◆ **TASK STATEMENT**
The expected output is a verbatim reprint of the lines from the beginning of the data that follows through the line that contains "The predicted pose".

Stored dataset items
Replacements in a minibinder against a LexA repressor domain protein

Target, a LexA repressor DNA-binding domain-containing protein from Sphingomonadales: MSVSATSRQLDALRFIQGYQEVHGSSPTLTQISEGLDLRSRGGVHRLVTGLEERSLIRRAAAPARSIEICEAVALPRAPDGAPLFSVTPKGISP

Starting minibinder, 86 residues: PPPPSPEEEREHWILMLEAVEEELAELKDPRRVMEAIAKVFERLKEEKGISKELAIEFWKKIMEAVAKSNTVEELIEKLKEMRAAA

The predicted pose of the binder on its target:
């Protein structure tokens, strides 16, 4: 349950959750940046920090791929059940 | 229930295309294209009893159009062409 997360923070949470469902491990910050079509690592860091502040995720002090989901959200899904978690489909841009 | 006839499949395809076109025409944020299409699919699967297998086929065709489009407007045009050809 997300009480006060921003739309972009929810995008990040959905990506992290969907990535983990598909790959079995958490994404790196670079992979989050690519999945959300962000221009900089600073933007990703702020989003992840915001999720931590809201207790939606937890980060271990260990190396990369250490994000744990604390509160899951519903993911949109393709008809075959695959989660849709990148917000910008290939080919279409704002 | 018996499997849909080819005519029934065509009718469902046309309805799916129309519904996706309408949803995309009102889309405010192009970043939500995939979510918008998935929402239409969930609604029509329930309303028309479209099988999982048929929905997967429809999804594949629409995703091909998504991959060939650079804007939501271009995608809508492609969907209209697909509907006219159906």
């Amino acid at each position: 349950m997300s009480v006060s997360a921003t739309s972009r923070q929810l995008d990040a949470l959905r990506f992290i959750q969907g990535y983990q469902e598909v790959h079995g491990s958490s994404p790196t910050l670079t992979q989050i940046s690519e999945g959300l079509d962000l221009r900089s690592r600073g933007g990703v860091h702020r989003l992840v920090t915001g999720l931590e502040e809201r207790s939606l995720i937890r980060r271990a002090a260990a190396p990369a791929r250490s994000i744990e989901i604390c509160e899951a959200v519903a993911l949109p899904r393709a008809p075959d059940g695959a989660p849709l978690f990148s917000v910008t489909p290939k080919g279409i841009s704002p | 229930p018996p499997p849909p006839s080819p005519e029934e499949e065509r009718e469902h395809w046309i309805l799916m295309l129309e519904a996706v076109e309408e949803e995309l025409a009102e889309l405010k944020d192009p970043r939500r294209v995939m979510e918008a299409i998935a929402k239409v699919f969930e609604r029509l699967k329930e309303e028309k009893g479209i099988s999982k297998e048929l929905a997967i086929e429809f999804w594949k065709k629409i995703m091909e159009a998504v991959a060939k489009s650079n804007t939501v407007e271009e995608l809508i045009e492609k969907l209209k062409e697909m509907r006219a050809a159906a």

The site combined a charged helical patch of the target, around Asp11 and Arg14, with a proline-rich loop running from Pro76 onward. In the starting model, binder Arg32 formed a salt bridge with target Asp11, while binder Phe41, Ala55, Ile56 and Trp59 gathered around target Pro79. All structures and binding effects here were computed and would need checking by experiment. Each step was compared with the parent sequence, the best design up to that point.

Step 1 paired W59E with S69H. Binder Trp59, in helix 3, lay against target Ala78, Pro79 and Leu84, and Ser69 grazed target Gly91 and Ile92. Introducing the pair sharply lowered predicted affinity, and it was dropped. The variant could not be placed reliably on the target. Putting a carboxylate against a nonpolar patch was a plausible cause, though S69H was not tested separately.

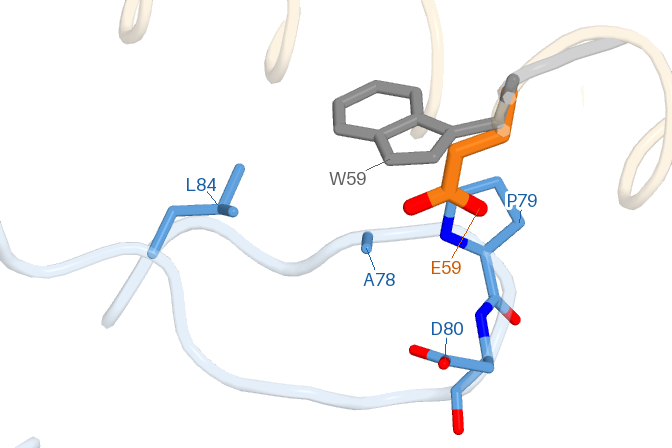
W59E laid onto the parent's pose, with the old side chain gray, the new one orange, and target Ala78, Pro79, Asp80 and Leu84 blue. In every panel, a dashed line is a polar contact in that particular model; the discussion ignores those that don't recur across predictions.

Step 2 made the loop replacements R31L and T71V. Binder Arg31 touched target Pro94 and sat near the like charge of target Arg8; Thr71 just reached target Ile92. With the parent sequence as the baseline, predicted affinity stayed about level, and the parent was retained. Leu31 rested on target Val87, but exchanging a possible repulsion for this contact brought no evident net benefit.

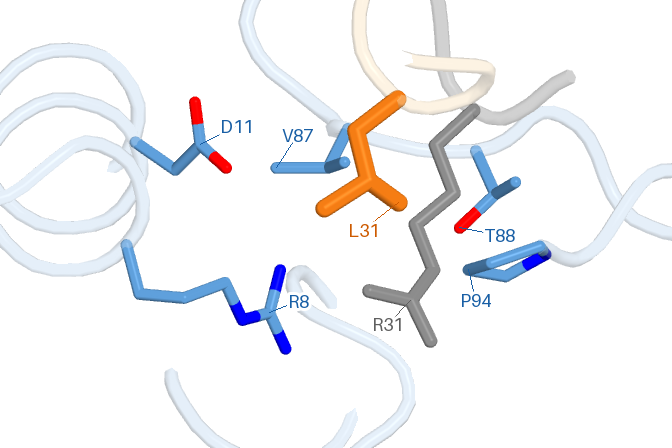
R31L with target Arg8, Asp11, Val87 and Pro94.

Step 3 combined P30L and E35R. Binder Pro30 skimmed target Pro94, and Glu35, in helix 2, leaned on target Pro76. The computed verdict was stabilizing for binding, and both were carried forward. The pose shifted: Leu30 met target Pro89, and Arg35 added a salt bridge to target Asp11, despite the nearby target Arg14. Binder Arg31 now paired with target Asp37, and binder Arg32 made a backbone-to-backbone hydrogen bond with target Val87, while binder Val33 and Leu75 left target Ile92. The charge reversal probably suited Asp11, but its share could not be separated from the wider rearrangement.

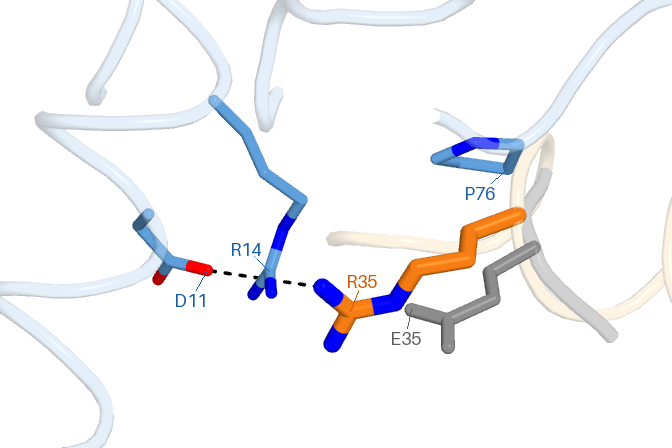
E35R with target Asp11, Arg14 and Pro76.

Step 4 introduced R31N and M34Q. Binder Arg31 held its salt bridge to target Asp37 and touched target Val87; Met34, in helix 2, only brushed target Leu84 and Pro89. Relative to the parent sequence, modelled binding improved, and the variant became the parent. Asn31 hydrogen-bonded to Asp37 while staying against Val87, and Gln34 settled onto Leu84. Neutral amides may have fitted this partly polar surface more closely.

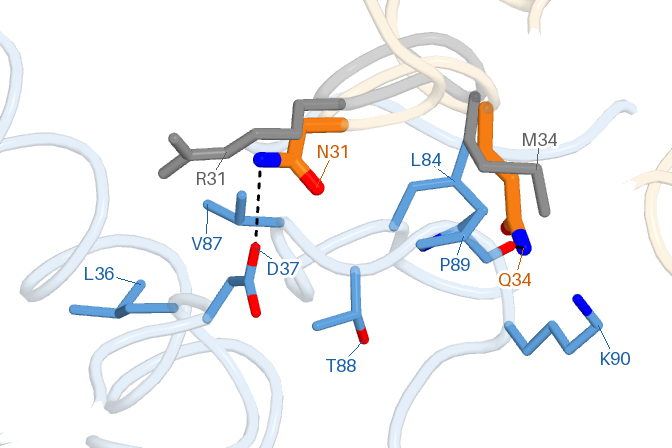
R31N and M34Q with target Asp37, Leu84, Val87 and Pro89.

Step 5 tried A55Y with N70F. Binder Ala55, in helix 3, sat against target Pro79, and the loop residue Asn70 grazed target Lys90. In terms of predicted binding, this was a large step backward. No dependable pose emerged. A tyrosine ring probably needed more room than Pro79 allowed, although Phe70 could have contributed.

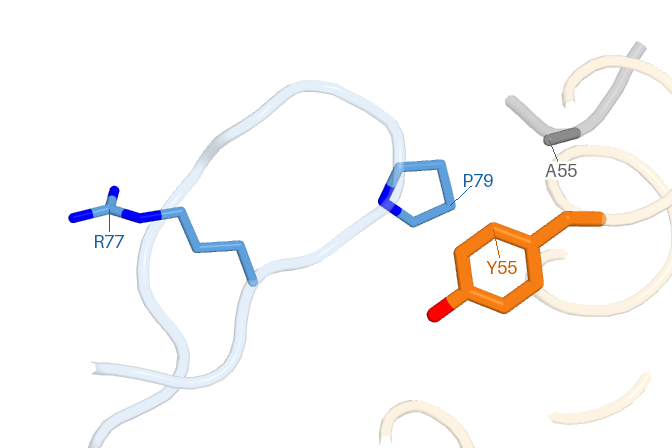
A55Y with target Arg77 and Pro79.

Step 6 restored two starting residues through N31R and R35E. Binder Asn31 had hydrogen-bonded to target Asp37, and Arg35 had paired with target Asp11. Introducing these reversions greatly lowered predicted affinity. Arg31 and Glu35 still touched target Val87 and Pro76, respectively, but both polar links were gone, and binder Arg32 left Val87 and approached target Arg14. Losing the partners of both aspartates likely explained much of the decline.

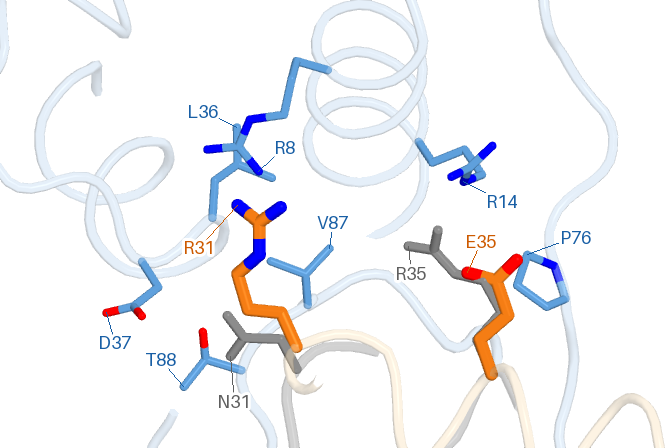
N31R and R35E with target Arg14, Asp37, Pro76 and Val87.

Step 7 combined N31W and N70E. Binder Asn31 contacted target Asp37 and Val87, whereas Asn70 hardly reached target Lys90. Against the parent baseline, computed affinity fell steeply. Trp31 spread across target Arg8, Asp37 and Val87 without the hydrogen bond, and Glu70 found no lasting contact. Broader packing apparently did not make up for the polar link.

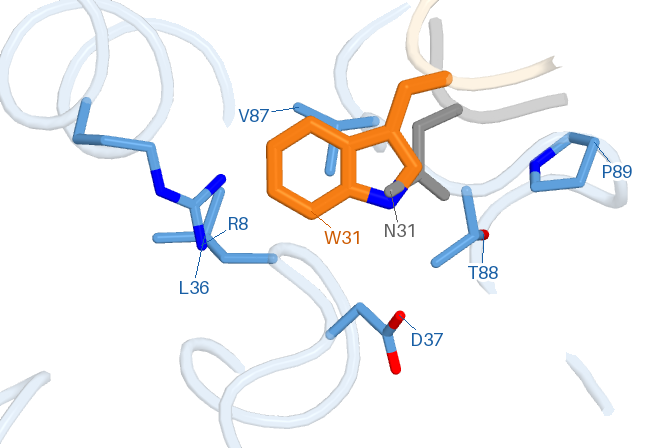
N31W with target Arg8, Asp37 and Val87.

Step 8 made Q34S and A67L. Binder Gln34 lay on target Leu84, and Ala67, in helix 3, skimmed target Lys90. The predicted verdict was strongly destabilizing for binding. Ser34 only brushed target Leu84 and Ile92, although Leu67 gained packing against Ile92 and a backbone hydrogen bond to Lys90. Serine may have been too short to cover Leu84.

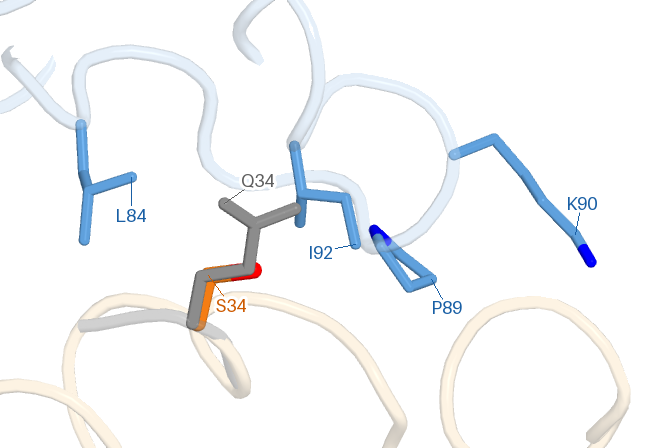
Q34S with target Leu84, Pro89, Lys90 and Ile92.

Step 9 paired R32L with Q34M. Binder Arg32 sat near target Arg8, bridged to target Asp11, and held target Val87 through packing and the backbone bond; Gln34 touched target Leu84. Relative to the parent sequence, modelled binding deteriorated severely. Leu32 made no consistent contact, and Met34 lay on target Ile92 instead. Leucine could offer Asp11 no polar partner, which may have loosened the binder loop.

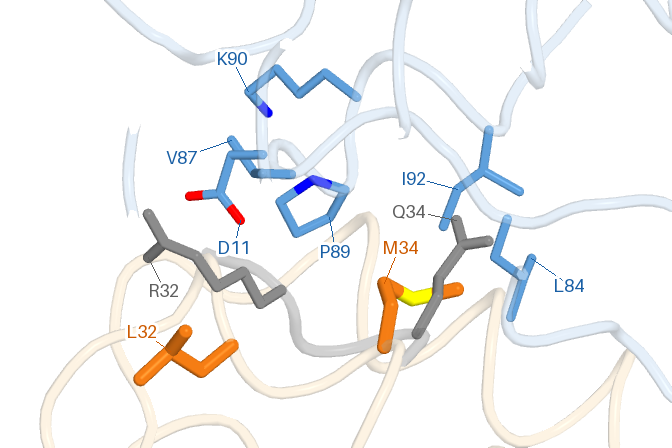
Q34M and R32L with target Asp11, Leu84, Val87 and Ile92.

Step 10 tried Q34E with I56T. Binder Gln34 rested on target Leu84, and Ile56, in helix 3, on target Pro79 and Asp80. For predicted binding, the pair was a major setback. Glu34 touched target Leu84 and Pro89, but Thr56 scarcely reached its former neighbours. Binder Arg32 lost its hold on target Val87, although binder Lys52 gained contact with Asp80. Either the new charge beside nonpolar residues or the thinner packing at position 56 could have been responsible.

◆ **RESPONSE AREA**
Replacements in a minibinder against a LexA repressor domain protein

Target, a LexA repressor DNA-binding domain-containing protein from Sphingomonadales: MSVSATSRQLDALRFIQGYQEVHGSSPTLTQISEGLDLRSRGGVHRLVTGLEERSLIRRAAAPARSIEICEAVALPRAPDGAPLFSVTPKGISP

Starting minibinder, 86 residues: PPPPSPEEEREHWILMLEAVEEELAELKDPRRVMEAIAKVFERLKEEKGISKELAIEFWKKIMEAVAKSNTVEELIEKLKEMRAAA

The predicted pose of the binder on its target:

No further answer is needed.